Could you give the listing again exactly, without its pictures?
───── Exercise materials
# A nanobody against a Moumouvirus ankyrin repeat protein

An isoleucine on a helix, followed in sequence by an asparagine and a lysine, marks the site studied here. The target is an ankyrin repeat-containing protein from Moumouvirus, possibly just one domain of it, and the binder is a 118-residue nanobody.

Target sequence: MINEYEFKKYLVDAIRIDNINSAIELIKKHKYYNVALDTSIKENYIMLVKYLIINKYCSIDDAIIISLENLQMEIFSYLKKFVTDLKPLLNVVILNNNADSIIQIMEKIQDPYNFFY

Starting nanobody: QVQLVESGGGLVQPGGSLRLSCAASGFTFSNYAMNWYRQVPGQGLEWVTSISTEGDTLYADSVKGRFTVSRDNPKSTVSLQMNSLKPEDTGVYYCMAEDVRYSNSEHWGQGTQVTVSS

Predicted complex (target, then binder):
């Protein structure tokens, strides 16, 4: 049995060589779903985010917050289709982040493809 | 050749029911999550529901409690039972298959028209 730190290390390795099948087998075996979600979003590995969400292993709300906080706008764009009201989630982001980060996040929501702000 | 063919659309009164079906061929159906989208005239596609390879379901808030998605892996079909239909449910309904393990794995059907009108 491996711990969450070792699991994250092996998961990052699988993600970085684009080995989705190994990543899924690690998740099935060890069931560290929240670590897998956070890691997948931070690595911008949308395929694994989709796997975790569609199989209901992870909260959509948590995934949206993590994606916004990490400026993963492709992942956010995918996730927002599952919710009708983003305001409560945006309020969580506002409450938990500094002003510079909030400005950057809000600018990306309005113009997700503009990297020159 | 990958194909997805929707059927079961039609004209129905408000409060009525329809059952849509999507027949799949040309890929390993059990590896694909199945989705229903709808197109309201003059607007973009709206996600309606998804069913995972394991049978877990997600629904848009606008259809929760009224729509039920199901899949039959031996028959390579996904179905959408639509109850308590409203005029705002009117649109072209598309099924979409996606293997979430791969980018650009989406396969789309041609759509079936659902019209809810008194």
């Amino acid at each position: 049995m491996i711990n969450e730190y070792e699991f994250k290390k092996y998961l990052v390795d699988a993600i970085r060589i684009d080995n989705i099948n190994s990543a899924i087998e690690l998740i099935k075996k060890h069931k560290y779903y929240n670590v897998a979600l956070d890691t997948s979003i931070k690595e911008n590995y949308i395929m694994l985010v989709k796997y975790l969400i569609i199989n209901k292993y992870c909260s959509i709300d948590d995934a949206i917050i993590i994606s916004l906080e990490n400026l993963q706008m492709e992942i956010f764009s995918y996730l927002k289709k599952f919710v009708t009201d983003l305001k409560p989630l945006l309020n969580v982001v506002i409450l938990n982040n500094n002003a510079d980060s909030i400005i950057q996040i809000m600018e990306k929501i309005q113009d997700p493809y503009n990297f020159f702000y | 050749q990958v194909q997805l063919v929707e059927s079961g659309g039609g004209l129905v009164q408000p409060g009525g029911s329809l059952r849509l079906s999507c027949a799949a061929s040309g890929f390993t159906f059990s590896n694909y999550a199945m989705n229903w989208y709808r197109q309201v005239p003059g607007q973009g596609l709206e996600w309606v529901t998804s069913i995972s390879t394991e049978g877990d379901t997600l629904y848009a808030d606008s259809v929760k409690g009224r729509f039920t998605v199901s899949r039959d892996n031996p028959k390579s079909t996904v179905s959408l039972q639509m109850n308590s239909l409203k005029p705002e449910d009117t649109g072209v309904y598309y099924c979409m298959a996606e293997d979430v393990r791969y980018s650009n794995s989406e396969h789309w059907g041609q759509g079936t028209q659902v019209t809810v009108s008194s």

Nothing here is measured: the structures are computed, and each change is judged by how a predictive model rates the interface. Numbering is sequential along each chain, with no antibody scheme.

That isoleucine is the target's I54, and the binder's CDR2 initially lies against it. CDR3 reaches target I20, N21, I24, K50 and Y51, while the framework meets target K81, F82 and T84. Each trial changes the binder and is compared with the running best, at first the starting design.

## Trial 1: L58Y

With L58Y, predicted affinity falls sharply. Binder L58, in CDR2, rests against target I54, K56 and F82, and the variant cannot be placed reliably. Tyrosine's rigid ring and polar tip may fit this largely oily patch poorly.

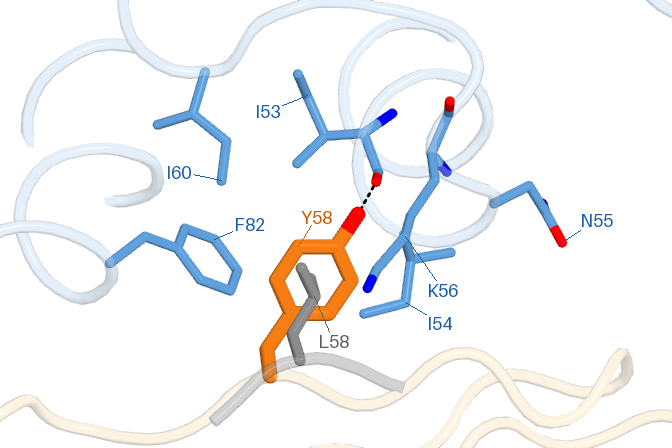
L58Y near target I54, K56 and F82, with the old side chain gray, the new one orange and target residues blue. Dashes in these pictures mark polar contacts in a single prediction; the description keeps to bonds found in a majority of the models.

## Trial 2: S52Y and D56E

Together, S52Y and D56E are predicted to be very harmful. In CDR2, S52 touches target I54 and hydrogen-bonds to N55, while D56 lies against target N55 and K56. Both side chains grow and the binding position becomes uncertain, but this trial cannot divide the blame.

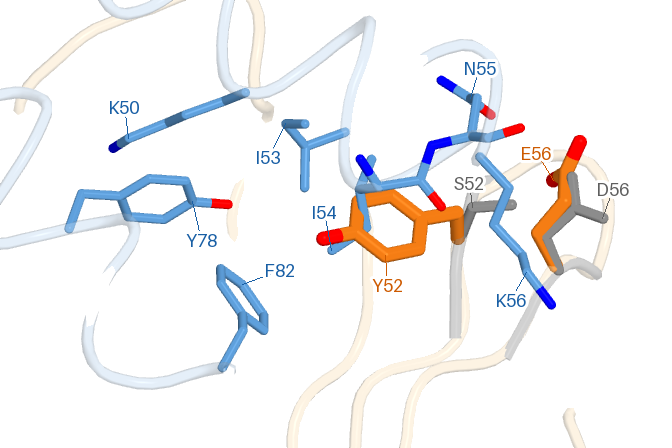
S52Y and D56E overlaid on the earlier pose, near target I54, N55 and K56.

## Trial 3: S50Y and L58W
──────────
> Result for this exercise
# A nanobody against a Moumouvirus ankyrin repeat protein

An isoleucine on a helix, followed in sequence by an asparagine and a lysine, marks the site studied here. The target is an ankyrin repeat-containing protein from Moumouvirus, possibly just one domain of it, and the binder is a 118-residue nanobody.

Target sequence: MINEYEFKKYLVDAIRIDNINSAIELIKKHKYYNVALDTSIKENYIMLVKYLIINKYCSIDDAIIISLENLQMEIFSYLKKFVTDLKPLLNVVILNNNADSIIQIMEKIQDPYNFFY

Starting nanobody: QVQLVESGGGLVQPGGSLRLSCAASGFTFSNYAMNWYRQVPGQGLEWVTSISTEGDTLYADSVKGRFTVSRDNPKSTVSLQMNSLKPEDTGVYYCMAEDVRYSNSEHWGQGTQVTVSS

Predicted complex (target, then binder):
């Protein structure tokens, strides 16, 4: 049995060589779903985010917050289709982040493809 | 050749029911999550529901409690039972298959028209 730190290390390795099948087998075996979600979003590995969400292993709300906080706008764009009201989630982001980060996040929501702000 | 063919659309009164079906061929159906989208005239596609390879379901808030998605892996079909239909449910309904393990794995059907009108 491996711990969450070792699991994250092996998961990052699988993600970085684009080995989705190994990543899924690690998740099935060890069931560290929240670590897998956070890691997948931070690595911008949308395929694994989709796997975790569609199989209901992870909260959509948590995934949206993590994606916004990490400026993963492709992942956010995918996730927002599952919710009708983003305001409560945006309020969580506002409450938990500094002003510079909030400005950057809000600018990306309005113009997700503009990297020159 | 990958194909997805929707059927079961039609004209129905408000409060009525329809059952849509999507027949799949040309890929390993059990590896694909199945989705229903709808197109309201003059607007973009709206996600309606998804069913995972394991049978877990997600629904848009606008259809929760009224729509039920199901899949039959031996028959390579996904179905959408639509109850308590409203005029705002009117649109072209598309099924979409996606293997979430791969980018650009989406396969789309041609759509079936659902019209809810008194």
């Amino acid at each position: 049995m491996i711990n969450e730190y070792e699991f994250k290390k092996y998961l990052v390795d699988a993600i970085r060589i684009d080995n989705i099948n190994s990543a899924i087998e690690l998740i099935k075996k060890h069931k560290y779903y929240n670590v897998a979600l956070d890691t997948s979003i931070k690595e911008n590995y949308i395929m694994l985010v989709k796997y975790l969400i569609i199989n209901k292993y992870c909260s959509i709300d948590d995934a949206i917050i993590i994606s916004l906080e990490n400026l993963q706008m492709e992942i956010f764009s995918y996730l927002k289709k599952f919710v009708t009201d983003l305001k409560p989630l945006l309020n969580v982001v506002i409450l938990n982040n500094n002003a510079d980060s909030i400005i950057q996040i809000m600018e990306k929501i309005q113009d997700p493809y503009n990297f020159f702000y | 050749q990958v194909q997805l063919v929707e059927s079961g659309g039609g004209l129905v009164q408000p409060g009525g029911s329809l059952r849509l079906s999507c027949a799949a061929s040309g890929f390993t159906f059990s590896n694909y999550a199945m989705n229903w989208y709808r197109q309201v005239p003059g607007q973009g596609l709206e996600w309606v529901t998804s069913i995972s390879t394991e049978g877990d379901t997600l629904y848009a808030d606008s259809v929760k409690g009224r729509f039920t998605v199901s899949r039959d892996n031996p028959k390579s079909t996904v179905s959408l039972q639509m109850n308590s239909l409203k005029p705002e449910d009117t649109g072209v309904y598309y099924c979409m298959a996606e293997d979430v393990r791969y980018s650009n794995s989406e396969h789309w059907g041609q759509g079936t028209q659902v019209t809810v009108s008194s």

Nothing here is measured: the structures are computed, and each change is judged by how a predictive model rates the interface. Numbering is sequential along each chain, with no antibody scheme.

That isoleucine is the target's I54, and the binder's CDR2 initially lies against it. CDR3 reaches target I20, N21, I24, K50 and Y51, while the framework meets target K81, F82 and T84. Each trial changes the binder and is compared with the running best, at first the starting design.

## Trial 1: L58Y

With L58Y, predicted affinity falls sharply. Binder L58, in CDR2, rests against target I54, K56 and F82, and the variant cannot be placed reliably. Tyrosine's rigid ring and polar tip may fit this largely oily patch poorly.

L58Y near target I54, K56 and F82, with the old side chain gray, the new one orange and target residues blue. Dashes in these pictures mark polar contacts in a single prediction; the description keeps to bonds found in a majority of the models.

## Trial 2: S52Y and D56E

Together, S52Y and D56E are predicted to be very harmful. In CDR2, S52 touches target I54 and hydrogen-bonds to N55, while D56 lies against target N55 and K56. Both side chains grow and the binding position becomes uncertain, but this trial cannot divide the blame.

S52Y and D56E overlaid on the earlier pose, near target I54, N55 and K56.

## Trial 3: S50Y and L58W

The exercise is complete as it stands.